The cube root of a number is an operation that reverses the effect of cubing a number. In simple terms, finding the cube root of a number is like asking, "What number, when multiplied by itself three times, gives me this original number?" For example, the cube root of 27 is 3, because when you multiply 3 by itself twice (3 \( \times \) 3 \( \times \) 3), you get 27.

Cube roots are important in various mathematical contexts, such as solving cubic equations, understanding geometric problems involving volume, or evaluating function values like in this exercise. When dealing with cube roots:

• They can be positive or negative.
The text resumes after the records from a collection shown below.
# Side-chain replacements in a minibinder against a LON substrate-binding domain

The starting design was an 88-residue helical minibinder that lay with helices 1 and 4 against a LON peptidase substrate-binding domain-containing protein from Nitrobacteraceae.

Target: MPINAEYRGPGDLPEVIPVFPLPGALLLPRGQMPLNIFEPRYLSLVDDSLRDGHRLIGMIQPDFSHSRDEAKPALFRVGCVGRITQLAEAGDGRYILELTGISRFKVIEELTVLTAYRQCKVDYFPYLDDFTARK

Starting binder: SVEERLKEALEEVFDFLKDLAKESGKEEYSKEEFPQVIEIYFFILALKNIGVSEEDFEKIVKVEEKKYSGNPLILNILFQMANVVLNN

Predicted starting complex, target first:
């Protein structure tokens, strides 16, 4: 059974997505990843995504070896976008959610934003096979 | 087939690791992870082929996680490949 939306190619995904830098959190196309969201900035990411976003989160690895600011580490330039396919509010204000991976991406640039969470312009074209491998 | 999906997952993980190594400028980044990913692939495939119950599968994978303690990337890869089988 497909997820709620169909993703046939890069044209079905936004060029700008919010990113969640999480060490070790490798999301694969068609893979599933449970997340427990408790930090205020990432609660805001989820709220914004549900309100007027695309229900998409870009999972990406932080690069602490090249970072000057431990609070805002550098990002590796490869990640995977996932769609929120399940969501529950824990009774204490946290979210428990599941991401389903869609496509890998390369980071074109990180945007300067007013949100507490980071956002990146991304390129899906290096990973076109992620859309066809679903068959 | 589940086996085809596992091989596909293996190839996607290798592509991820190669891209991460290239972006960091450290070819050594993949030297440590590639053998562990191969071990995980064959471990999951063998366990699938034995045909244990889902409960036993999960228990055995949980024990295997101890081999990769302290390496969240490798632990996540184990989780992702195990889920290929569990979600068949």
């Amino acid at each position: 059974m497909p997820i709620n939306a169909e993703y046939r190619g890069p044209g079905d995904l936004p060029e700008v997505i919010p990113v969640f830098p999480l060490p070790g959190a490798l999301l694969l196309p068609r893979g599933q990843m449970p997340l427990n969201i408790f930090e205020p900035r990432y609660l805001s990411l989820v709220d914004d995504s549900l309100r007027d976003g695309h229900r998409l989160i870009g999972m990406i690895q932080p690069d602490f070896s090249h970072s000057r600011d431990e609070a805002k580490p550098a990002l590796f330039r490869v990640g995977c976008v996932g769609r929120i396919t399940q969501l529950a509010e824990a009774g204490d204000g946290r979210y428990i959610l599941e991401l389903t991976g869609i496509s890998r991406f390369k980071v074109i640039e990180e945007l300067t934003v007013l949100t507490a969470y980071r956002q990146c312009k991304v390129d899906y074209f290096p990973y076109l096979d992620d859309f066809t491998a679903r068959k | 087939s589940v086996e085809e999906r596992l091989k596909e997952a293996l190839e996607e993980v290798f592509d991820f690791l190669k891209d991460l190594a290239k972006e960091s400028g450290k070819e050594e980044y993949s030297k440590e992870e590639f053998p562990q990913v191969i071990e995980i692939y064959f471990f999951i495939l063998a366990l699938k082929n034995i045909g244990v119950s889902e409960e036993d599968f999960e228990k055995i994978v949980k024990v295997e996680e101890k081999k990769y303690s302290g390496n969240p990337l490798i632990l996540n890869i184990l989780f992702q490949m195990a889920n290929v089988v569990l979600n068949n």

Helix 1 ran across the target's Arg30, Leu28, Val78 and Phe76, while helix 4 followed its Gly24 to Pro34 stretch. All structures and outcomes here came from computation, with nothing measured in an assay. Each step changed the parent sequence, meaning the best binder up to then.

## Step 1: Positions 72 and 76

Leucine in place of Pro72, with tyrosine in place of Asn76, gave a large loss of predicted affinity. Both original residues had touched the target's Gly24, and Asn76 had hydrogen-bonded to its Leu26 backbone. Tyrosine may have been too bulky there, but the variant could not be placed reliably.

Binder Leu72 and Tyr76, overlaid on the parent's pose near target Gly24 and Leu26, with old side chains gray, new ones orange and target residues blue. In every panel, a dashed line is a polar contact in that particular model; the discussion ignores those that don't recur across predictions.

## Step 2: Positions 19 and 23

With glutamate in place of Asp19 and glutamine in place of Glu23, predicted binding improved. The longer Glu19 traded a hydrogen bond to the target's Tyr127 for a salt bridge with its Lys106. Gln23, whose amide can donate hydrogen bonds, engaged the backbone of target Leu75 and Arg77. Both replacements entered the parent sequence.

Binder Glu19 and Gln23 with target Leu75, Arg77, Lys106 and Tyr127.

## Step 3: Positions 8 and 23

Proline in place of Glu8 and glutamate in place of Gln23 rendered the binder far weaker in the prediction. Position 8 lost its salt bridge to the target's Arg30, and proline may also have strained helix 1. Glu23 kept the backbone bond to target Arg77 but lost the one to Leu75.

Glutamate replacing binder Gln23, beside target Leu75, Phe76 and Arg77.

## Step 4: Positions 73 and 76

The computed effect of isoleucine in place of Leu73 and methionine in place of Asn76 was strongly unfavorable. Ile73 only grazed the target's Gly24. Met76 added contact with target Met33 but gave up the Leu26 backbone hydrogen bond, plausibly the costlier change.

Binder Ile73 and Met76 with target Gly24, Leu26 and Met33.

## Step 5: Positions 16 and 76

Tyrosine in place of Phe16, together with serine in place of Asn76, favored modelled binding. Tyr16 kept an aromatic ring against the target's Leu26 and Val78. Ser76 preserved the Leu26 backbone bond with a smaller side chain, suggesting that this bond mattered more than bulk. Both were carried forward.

For instance, the cube root of -27 is -3 because \(-3 \times -3 \times -3 = -27\).
• If you encounter an expression like \( \sqrt[3]{x-a} \), you're looking at a cube root operation that involves a shift in the input value by \(a\).
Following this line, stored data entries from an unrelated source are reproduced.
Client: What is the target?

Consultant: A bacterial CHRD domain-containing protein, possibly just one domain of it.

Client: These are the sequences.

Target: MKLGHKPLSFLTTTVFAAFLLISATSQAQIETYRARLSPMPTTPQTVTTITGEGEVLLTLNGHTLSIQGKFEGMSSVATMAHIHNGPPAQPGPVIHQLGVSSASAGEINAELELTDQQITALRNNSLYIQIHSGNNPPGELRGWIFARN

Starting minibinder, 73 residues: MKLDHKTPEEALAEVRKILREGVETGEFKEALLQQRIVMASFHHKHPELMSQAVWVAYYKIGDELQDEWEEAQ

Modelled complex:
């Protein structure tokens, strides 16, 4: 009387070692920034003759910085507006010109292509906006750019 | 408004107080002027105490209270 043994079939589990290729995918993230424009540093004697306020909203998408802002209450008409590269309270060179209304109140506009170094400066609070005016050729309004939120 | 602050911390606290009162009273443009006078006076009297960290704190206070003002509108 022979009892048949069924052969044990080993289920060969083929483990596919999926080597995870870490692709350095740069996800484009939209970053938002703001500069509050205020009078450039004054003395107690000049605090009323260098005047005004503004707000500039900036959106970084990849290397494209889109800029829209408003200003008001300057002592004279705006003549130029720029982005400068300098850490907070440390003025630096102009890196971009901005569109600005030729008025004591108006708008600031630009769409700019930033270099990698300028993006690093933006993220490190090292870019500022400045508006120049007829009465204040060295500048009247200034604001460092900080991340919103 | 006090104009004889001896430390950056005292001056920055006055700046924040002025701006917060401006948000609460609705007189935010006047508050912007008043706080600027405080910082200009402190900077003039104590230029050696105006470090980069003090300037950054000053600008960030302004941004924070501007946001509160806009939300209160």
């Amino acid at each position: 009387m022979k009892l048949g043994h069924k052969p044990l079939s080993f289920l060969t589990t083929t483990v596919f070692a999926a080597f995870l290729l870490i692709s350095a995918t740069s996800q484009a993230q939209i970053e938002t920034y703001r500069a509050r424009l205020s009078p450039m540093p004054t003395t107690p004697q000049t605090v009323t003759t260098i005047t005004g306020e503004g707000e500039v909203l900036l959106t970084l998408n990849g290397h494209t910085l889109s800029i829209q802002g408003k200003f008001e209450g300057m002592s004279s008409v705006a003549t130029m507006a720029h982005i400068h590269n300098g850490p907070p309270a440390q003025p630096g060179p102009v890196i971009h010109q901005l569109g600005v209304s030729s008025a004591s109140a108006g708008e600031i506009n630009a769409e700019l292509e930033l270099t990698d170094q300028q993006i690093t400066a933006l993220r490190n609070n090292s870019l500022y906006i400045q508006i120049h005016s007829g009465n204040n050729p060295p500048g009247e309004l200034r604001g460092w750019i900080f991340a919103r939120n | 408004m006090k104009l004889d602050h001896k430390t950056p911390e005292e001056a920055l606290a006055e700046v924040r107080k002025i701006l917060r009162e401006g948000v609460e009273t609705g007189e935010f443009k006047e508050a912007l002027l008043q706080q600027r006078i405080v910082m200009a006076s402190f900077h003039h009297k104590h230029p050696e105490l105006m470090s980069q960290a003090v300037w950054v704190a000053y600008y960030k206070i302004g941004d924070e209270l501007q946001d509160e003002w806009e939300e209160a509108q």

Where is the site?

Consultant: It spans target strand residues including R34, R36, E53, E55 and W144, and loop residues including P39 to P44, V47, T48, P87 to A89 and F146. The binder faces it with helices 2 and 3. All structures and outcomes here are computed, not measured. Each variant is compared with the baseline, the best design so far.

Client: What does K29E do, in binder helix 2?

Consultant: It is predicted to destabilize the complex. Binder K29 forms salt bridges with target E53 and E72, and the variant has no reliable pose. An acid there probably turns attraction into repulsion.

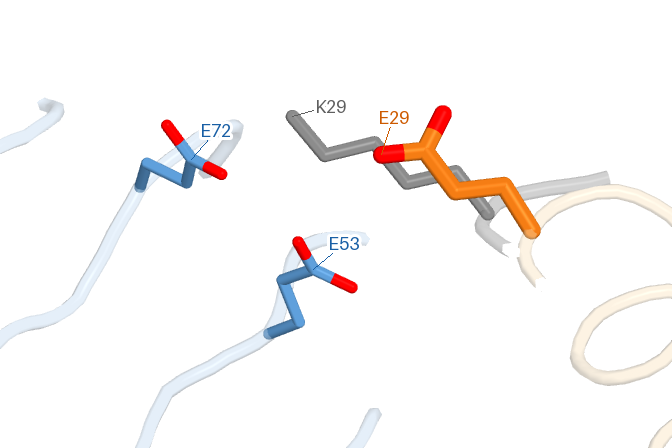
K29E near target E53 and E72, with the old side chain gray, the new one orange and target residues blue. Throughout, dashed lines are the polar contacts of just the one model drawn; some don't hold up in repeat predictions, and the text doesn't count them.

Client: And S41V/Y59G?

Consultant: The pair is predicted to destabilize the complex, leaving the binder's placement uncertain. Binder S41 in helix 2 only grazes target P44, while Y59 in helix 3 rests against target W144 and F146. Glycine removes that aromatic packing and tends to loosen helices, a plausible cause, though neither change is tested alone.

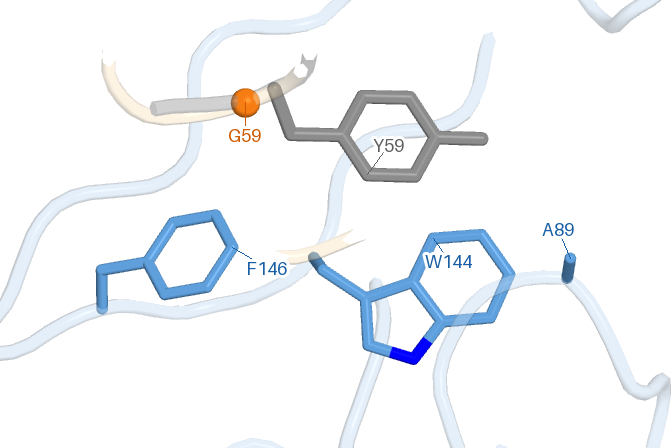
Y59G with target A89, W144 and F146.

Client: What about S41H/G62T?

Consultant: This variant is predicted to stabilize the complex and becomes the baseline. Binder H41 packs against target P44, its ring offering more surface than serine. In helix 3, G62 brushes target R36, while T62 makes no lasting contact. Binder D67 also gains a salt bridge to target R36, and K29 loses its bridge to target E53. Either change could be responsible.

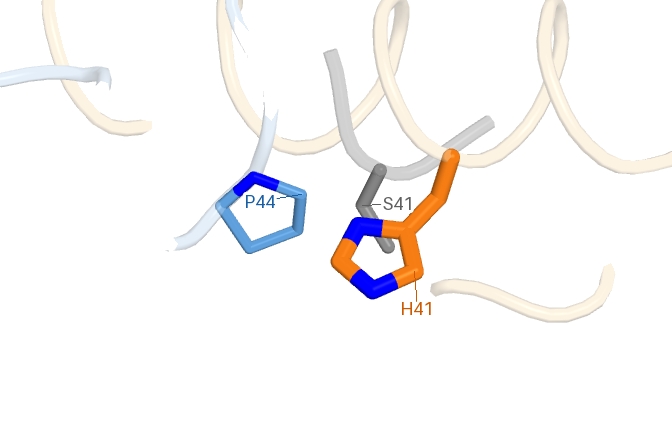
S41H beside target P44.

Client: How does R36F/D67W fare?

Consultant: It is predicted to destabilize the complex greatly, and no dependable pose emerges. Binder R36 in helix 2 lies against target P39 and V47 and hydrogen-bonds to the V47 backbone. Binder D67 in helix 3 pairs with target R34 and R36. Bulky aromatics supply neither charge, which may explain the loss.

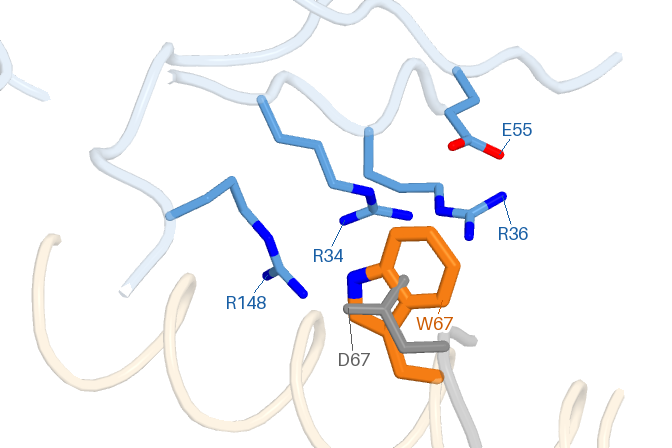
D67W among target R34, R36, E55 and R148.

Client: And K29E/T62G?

In our problem, we calculated \( \sqrt[3]{-27} \) and concluded it simplified to -3, which directly comes from understanding how cube roots work.

Substitution is a common algebraic method used to evaluate functions, expressions, or equations. It's like placing a value directly wherever specified by the variable within an expression. This is particularly handy when an equation involves a specific variable value you need to replace. Here's how you can think about substitution:

• Identify where in the equation you need to substitute the variable. In our function \( g(x) = \sqrt[3]{x - 8} \), we substitute \( x = -19 \).
• Replace every place you see that variable in the expression with the specific value. In this case, it involved writing \( g(-19) = \sqrt[3]{-19 - 8} \).
• Work through the algebra as usual to simplify and solve the expression after substitution has taken place.

Substitution is a straightforward yet powerful technique to solve real-world problems as it allows focusing on specific scenarios or data points by setting them directly in the equation.

Simplification is the process of making a mathematical expression easier to understand and work with by reducing it to its simplest form. In the steps given, simplification includes performing basic arithmetic and combining like terms. Here's how it worked in the exercise:

• After completing substitution, we started with \( \sqrt[3]{-19 - 8} \). This is the first step where actual simplification occurred by evaluating \(-19 - 8\).
• We found \(-19 - 8\) equals \(-27\), so \( g(-19) = \sqrt[3]{-27} \).
• Finding \( \sqrt[3]{-27} \) was our last simplification step, arriving at the final answer \(-3\).

Simplification is crucial because it allows us to work with expressions in their most manageable form, making subsequent calculations or interpretations much easier. It is especially useful for reducing complex equations or expressions to a form where insights and results can be easily drawn.